Peki bunlar hangi siteler?
Luxury’ler ile başlayalım.
Farfetch: Benim favorim. Bu sitede hem yeni hem de artık kendini kanıtlamış pek çok tasarımcının ürününü bulabilirsiniz. Sitenin bir diğer özelliği de ürünlerin dünya üzerindeki 300’ü aşkın mağazadan direkt olarak gelmesi. Yani e-ticaret sitesinden daha çok mağazaların ortak online platformu gibi düşünebilirsiniz.
Matches: Özellikle indirim dönemlerini iyi takip etmelisiniz. Çoğu markayı sezon sonlarında çok ucuza bulma şansınız var.
MR. Porter: Bundan 4 yıl önce takip edilmesi gereken bir siteydi ancak şu an oradan almak yerine Beymen’den alıp taksit yaptırmayı tercih edebilirsiniz. Ürünleri çok da farklı değil.
BrownsFashion: Londra kökenli bu sitede çok fazla çeşit olmaz; ama bazı markalar sadece bu siteye özel ürün veriyorlar, ara sıra girip bakmakta fayda var.
Luisaviaroma: Bu sitenin diğer sitelerden farkı runway’de (defilede) çıkar çıkmaz siteye geçmesi ama biz erkekleri açıkçası pek ilgilendirmiyor.
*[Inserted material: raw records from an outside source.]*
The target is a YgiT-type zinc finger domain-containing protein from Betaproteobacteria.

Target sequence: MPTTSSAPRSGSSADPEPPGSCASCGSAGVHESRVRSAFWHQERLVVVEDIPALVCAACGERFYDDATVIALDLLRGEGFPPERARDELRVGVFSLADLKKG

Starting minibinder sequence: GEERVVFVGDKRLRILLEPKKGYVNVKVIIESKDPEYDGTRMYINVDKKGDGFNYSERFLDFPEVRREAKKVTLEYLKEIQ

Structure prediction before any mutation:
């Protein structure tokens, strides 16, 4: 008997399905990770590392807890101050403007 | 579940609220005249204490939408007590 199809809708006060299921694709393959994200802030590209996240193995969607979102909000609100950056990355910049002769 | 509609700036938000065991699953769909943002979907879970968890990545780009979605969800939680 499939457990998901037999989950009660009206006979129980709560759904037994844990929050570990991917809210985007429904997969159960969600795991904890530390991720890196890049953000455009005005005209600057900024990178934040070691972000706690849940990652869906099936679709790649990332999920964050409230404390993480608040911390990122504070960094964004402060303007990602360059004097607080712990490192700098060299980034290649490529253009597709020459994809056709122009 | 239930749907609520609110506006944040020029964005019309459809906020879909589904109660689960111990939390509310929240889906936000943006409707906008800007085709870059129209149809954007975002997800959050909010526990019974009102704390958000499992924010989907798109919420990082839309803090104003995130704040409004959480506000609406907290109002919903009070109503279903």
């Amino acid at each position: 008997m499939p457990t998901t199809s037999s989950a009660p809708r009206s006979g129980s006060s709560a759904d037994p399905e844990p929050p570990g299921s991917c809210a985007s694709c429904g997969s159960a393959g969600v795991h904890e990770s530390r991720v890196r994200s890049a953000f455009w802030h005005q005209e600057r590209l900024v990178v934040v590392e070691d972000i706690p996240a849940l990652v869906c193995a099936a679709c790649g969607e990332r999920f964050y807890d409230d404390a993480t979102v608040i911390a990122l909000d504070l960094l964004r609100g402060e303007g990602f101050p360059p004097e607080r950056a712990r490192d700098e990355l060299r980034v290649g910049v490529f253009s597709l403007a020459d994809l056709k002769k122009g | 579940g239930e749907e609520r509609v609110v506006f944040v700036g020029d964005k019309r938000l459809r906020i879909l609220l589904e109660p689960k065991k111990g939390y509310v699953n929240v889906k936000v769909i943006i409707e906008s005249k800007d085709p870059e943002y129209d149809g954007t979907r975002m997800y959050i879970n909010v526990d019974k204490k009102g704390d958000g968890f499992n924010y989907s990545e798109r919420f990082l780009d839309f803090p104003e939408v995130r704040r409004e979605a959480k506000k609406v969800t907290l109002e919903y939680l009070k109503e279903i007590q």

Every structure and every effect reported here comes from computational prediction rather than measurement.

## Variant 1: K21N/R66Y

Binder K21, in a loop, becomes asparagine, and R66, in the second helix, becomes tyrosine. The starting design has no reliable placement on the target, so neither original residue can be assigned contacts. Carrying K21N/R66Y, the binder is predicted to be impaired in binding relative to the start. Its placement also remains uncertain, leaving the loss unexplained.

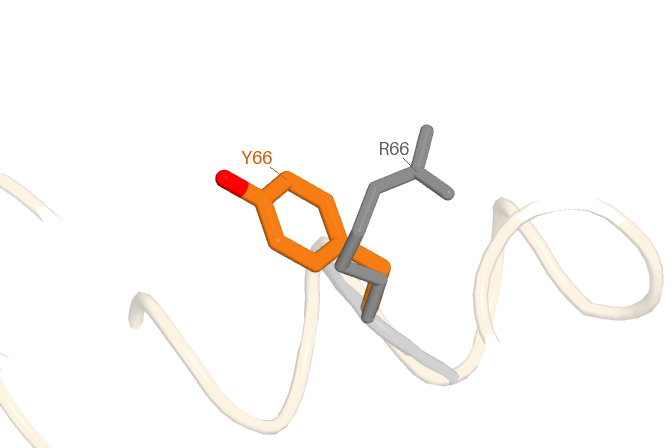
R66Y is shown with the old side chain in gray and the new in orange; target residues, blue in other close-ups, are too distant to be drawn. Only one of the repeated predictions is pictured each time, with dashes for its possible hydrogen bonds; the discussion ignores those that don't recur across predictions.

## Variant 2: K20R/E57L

Zira kaçımız defilede görüp “hımmm bunu almalıyım” diyoruz ki! Yine de alanlarımız vardır diye yazayım dedim.
Quirkyshops: Site sizi pek çok farklı siteye yönlendiriyor. Online shopping hepsinde var ancak bazı sitelerin TR’ye gönderimleri henüz yok. Bu nedenle siteye e-mail atarak ürünü sipariş edebilirsiniz.
Ssense: Özellikle kendini yeni yeni ispatlamaya çalışan tasarımcıları tercih ediyorsanız bu site tam size göre. Yıllar önce ilk CommonProject’lerimi bu siteden almıştım.
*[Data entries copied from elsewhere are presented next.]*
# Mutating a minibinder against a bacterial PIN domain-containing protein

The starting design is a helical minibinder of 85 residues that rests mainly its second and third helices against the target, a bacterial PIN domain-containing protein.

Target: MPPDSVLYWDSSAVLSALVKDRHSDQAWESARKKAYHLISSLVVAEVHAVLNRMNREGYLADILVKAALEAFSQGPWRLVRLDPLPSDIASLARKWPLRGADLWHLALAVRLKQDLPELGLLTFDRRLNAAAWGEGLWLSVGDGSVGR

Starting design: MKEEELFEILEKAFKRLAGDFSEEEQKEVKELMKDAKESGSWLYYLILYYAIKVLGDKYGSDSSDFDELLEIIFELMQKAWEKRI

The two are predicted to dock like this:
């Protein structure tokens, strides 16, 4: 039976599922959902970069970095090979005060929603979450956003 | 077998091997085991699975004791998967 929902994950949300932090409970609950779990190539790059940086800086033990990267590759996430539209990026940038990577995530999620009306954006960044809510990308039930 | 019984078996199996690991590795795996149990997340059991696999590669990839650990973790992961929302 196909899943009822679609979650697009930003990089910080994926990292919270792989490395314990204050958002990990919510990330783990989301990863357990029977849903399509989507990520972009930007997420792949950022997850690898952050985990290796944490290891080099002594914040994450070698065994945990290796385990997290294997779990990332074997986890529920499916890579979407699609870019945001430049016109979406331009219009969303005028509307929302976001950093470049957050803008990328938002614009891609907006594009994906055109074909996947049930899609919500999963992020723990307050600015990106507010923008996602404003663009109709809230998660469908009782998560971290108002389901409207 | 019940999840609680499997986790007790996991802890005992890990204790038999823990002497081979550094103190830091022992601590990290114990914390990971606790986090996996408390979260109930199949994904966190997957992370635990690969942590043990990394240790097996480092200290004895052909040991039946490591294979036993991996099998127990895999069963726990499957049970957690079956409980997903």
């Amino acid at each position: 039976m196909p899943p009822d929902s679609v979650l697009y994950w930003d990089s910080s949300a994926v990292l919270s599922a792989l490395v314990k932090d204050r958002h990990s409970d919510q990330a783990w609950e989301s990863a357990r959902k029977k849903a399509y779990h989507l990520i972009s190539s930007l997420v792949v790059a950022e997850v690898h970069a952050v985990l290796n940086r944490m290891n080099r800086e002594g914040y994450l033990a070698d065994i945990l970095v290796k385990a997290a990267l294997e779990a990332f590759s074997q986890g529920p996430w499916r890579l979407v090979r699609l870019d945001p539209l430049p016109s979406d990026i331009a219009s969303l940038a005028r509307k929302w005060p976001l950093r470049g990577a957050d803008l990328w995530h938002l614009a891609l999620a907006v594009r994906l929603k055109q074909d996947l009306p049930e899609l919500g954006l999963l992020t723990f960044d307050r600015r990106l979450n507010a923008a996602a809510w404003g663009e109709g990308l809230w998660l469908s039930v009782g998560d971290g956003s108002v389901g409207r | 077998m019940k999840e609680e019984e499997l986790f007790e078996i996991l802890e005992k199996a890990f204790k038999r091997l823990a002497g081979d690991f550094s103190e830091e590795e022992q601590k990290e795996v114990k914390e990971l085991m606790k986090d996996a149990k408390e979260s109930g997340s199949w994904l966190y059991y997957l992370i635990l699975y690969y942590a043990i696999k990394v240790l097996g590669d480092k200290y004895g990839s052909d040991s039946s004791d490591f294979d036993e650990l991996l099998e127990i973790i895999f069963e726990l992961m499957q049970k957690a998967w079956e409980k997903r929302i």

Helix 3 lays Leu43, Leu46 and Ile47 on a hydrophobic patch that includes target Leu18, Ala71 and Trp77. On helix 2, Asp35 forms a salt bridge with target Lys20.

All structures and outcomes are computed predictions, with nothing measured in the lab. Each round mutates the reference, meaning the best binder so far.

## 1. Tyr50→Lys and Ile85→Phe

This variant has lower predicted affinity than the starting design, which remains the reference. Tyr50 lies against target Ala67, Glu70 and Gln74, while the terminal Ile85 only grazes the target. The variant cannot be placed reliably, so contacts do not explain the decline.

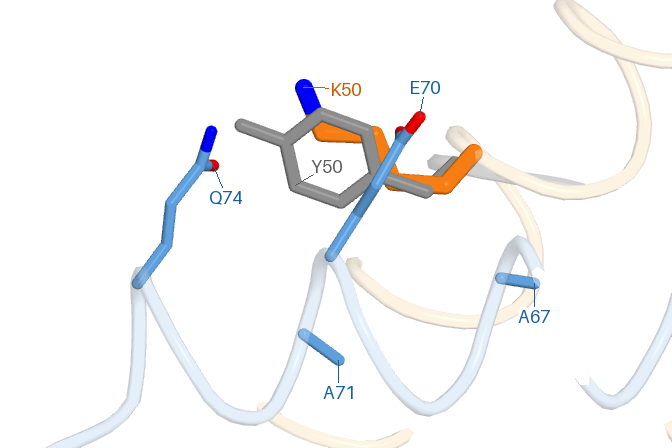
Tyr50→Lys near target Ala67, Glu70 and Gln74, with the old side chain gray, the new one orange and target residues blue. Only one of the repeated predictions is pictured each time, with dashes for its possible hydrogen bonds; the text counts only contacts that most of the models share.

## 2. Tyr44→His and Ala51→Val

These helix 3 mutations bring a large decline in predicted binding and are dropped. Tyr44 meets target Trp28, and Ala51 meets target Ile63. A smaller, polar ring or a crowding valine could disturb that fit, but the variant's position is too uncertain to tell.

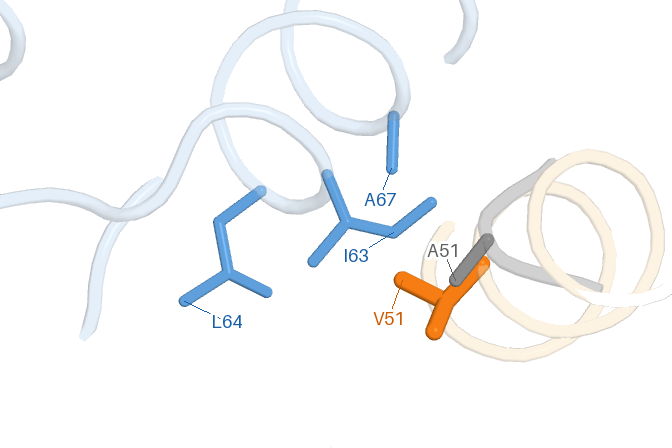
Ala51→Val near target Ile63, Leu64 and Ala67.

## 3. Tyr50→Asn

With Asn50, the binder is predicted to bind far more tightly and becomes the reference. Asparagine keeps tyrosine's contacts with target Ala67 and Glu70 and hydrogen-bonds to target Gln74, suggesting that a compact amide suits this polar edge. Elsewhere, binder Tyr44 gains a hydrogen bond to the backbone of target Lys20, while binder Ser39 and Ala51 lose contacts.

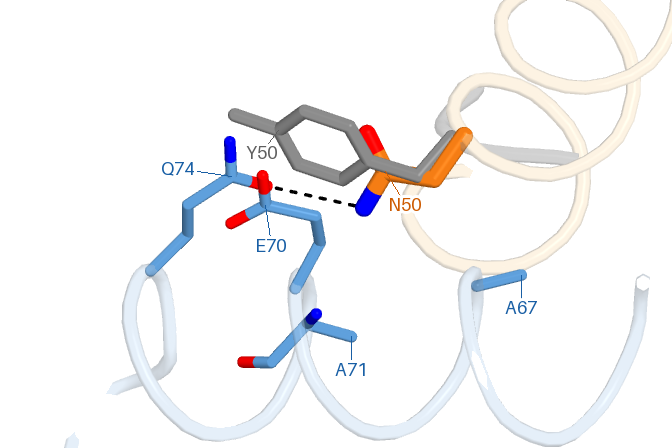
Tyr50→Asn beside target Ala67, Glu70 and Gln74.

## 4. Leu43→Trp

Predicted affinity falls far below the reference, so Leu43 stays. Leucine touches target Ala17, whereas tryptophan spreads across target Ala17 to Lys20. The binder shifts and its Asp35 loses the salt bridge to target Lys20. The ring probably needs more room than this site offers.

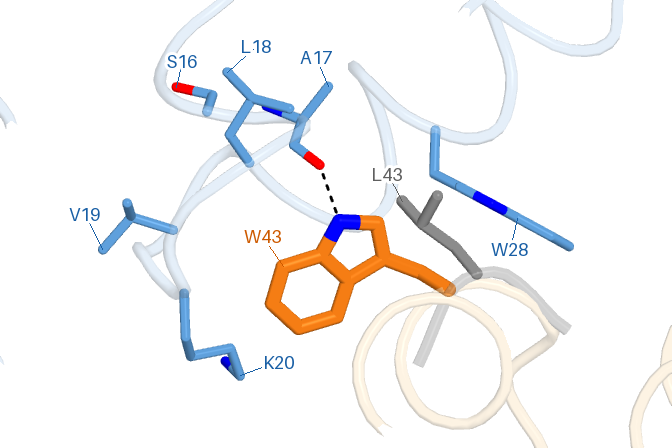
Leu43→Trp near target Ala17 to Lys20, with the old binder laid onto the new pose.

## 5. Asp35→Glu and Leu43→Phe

Asos: Hem uygun, hem funky hem de Türkiye’de olmasın istiyorsanız burada size uyan pek çok şey bulabilirsiniz.
Umarım bu sitelerde kendinize uygun bir şeyler bulabilir, dilediğiniz farkı birkaç tıkla yakalayabilirsiniz. Ancak “bu da güzel o da güzel şu da güzel” diyerek seçenekler arasında boğulup hiçbir şey alamamaktansa, sahip olduklarınızla rahatlıkla kombinleyebileceğiniz ürünlere öncelik vermenizi tavsiye ederim.